### Task to carry out
In the records below, find every line that contains "histidine" and list it.
BEGIN Given data
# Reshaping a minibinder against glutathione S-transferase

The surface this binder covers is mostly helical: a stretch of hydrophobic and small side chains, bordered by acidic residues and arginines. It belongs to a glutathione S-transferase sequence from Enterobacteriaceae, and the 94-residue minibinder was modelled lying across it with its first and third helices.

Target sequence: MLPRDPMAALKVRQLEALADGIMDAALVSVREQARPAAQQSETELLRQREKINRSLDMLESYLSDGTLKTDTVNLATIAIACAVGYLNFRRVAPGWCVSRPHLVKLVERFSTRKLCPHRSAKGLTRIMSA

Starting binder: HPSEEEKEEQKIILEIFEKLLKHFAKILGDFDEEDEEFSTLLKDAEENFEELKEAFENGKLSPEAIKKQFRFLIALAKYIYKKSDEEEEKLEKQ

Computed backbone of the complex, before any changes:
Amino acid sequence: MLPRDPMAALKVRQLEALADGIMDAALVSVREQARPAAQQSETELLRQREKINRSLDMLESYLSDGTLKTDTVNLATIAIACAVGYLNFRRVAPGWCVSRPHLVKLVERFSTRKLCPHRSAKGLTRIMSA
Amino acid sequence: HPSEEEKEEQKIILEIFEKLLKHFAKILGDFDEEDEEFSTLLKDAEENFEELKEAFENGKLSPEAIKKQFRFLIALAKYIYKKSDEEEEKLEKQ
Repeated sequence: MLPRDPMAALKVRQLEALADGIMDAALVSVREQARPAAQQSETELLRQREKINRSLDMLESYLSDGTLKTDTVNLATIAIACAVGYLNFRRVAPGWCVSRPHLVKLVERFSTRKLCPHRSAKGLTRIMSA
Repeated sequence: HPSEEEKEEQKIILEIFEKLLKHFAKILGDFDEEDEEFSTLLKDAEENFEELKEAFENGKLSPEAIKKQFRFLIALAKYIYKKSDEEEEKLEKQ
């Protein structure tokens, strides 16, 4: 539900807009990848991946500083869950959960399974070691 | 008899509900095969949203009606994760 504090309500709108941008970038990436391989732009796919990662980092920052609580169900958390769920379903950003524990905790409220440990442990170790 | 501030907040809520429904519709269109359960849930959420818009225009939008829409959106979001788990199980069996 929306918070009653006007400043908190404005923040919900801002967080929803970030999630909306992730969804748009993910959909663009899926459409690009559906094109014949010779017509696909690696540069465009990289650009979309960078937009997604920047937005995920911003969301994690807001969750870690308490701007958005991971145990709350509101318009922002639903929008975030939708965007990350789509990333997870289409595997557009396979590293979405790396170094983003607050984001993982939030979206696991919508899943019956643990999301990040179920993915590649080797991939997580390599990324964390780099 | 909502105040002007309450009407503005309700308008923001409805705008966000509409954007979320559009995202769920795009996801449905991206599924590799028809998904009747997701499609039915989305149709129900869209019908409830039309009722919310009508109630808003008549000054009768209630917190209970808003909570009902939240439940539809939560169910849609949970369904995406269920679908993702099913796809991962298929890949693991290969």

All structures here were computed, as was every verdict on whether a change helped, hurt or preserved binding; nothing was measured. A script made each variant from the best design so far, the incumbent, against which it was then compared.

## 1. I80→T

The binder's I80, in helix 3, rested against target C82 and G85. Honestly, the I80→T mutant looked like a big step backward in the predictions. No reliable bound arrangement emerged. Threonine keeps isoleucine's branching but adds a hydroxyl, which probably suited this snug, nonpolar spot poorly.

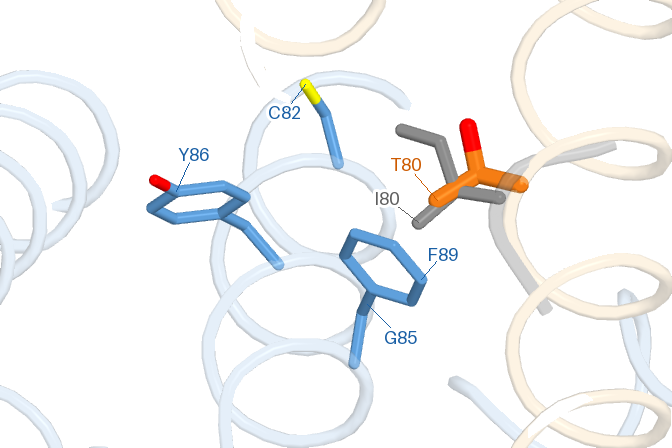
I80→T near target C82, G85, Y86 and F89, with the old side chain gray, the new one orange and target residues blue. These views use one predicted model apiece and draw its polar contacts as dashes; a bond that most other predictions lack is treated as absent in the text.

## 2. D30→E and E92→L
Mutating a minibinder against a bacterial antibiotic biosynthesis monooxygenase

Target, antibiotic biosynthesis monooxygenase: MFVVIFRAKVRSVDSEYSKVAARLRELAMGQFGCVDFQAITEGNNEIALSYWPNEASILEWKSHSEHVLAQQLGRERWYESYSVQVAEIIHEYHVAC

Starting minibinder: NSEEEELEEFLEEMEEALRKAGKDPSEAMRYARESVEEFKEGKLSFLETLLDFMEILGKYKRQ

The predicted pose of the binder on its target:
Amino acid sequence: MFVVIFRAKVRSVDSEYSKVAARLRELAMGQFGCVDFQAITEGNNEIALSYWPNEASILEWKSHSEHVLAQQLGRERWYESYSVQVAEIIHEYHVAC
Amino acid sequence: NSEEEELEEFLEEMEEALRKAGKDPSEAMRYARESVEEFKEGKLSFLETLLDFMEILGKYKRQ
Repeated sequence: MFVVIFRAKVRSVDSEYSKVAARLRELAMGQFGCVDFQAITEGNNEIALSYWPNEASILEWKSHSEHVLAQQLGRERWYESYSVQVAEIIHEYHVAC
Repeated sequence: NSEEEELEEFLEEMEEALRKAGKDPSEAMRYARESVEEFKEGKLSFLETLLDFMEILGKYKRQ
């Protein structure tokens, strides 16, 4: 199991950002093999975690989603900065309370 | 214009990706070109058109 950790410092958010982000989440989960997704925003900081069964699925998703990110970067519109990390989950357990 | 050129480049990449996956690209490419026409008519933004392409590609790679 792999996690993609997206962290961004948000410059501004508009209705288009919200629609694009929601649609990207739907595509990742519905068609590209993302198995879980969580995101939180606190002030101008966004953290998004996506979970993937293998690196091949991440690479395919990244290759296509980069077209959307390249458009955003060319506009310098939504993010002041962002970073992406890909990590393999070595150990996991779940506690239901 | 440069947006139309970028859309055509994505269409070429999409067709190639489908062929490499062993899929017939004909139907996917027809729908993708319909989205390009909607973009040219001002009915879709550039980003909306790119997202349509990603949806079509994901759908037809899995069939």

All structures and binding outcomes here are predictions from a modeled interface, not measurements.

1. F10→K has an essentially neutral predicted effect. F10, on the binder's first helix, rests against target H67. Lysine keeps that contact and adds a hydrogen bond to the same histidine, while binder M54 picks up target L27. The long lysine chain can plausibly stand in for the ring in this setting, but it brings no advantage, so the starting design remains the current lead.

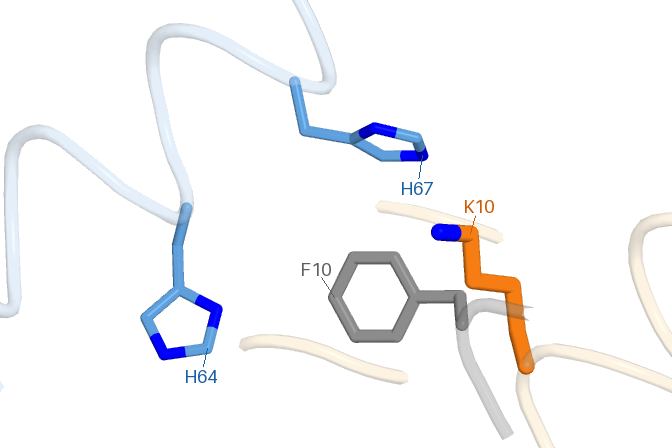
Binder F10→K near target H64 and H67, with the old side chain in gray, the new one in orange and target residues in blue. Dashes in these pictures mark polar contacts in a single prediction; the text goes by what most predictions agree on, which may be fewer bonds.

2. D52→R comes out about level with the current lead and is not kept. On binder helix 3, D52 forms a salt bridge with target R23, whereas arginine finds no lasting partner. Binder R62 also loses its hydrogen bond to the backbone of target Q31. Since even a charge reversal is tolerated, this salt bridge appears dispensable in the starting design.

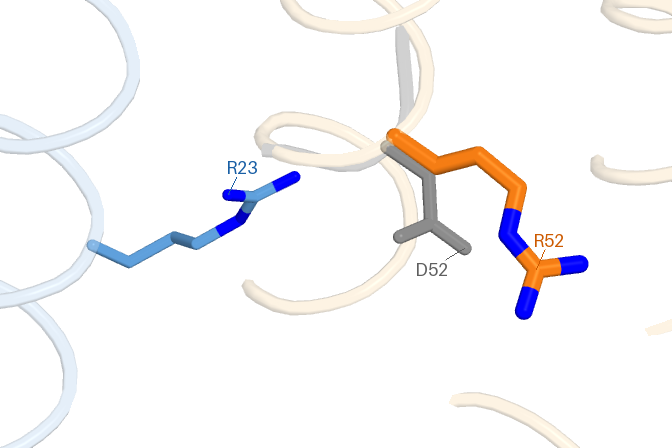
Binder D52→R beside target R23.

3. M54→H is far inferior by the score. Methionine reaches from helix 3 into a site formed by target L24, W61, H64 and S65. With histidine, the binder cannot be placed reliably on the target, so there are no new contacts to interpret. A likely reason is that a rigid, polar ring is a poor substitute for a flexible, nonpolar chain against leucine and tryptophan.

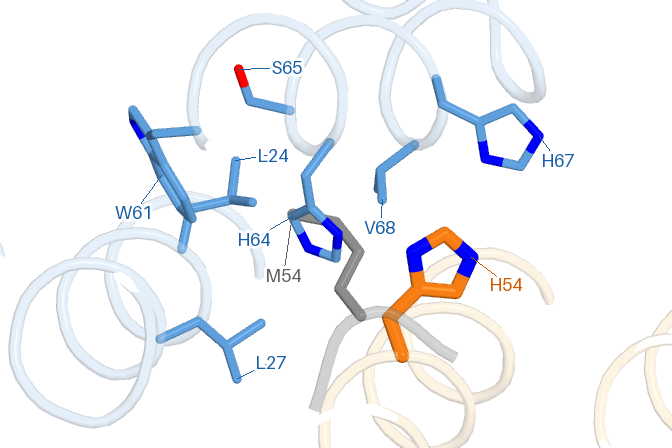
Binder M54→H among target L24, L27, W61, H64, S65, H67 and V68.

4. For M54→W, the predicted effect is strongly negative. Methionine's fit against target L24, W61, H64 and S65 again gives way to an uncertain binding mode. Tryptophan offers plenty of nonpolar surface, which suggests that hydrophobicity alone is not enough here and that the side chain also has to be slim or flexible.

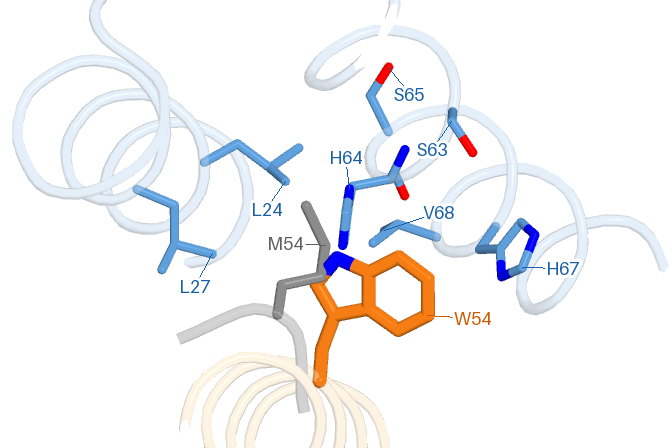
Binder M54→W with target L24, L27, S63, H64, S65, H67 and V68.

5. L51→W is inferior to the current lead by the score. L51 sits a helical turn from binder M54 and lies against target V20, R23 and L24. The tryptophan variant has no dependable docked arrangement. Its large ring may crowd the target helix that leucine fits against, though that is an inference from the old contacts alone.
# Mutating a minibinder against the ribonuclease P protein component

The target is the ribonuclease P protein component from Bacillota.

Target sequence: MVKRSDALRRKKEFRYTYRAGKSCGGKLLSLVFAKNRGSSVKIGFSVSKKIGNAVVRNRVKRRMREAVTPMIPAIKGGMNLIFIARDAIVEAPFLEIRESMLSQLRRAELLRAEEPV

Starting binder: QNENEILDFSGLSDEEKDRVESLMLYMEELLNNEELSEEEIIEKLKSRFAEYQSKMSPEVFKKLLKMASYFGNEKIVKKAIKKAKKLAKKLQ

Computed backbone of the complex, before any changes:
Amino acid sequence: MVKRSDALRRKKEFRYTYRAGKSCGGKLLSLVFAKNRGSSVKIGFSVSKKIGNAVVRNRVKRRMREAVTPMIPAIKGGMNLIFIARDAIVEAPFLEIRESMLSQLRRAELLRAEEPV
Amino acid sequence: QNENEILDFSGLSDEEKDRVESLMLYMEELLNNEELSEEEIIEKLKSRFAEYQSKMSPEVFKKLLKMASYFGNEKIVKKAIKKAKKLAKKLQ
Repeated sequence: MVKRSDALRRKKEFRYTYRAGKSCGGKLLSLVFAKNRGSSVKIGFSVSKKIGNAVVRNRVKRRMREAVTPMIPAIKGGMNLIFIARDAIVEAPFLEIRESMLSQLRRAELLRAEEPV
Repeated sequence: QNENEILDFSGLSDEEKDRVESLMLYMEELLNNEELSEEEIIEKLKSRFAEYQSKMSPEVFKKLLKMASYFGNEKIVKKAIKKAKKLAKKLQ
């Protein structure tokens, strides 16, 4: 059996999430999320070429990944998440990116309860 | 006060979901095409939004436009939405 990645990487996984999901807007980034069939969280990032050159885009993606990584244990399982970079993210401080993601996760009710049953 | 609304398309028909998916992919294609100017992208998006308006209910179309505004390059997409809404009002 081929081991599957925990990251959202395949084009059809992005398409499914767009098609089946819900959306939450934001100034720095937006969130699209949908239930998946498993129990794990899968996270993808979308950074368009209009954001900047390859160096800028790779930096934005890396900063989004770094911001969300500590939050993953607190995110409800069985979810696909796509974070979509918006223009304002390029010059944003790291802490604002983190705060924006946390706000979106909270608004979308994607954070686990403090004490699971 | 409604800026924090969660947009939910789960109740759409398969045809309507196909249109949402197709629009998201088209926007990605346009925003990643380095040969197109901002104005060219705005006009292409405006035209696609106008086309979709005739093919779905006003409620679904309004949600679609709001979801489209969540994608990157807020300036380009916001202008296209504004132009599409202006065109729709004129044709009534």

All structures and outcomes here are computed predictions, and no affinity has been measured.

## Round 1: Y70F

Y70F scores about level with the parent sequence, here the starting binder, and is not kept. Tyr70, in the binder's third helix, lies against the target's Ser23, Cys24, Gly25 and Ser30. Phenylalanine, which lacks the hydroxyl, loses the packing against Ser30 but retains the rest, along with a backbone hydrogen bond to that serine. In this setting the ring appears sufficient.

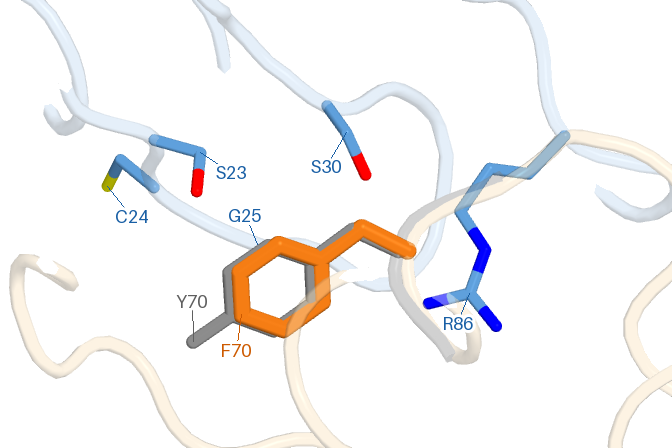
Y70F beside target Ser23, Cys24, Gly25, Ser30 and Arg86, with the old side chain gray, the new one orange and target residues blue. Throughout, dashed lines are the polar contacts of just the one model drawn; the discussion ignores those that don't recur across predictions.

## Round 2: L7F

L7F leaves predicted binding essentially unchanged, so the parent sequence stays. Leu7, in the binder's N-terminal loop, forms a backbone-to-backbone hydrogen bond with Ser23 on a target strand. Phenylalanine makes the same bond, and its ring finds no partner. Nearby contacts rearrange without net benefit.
END Given data
### Reply
1. F10→K has an essentially neutral predicted effect. F10, on the binder's first helix, rests against target H67. Lysine keeps that contact and adds a hydrogen bond to the same histidine, while binder M54 picks up target L27. The long lysine chain can plausibly stand in for the ring in this setting, but it brings no advantage, so the starting design remains the current lead.
3. M54→H is far inferior by the score. Methionine reaches from helix 3 into a site formed by target L24, W61, H64 and S65. With histidine, the binder cannot be placed reliably on the target, so there are no new contacts to interpret. A likely reason is that a rigid, polar ring is a poor substitute for a flexible, nonpolar chain against leucine and tryptophan.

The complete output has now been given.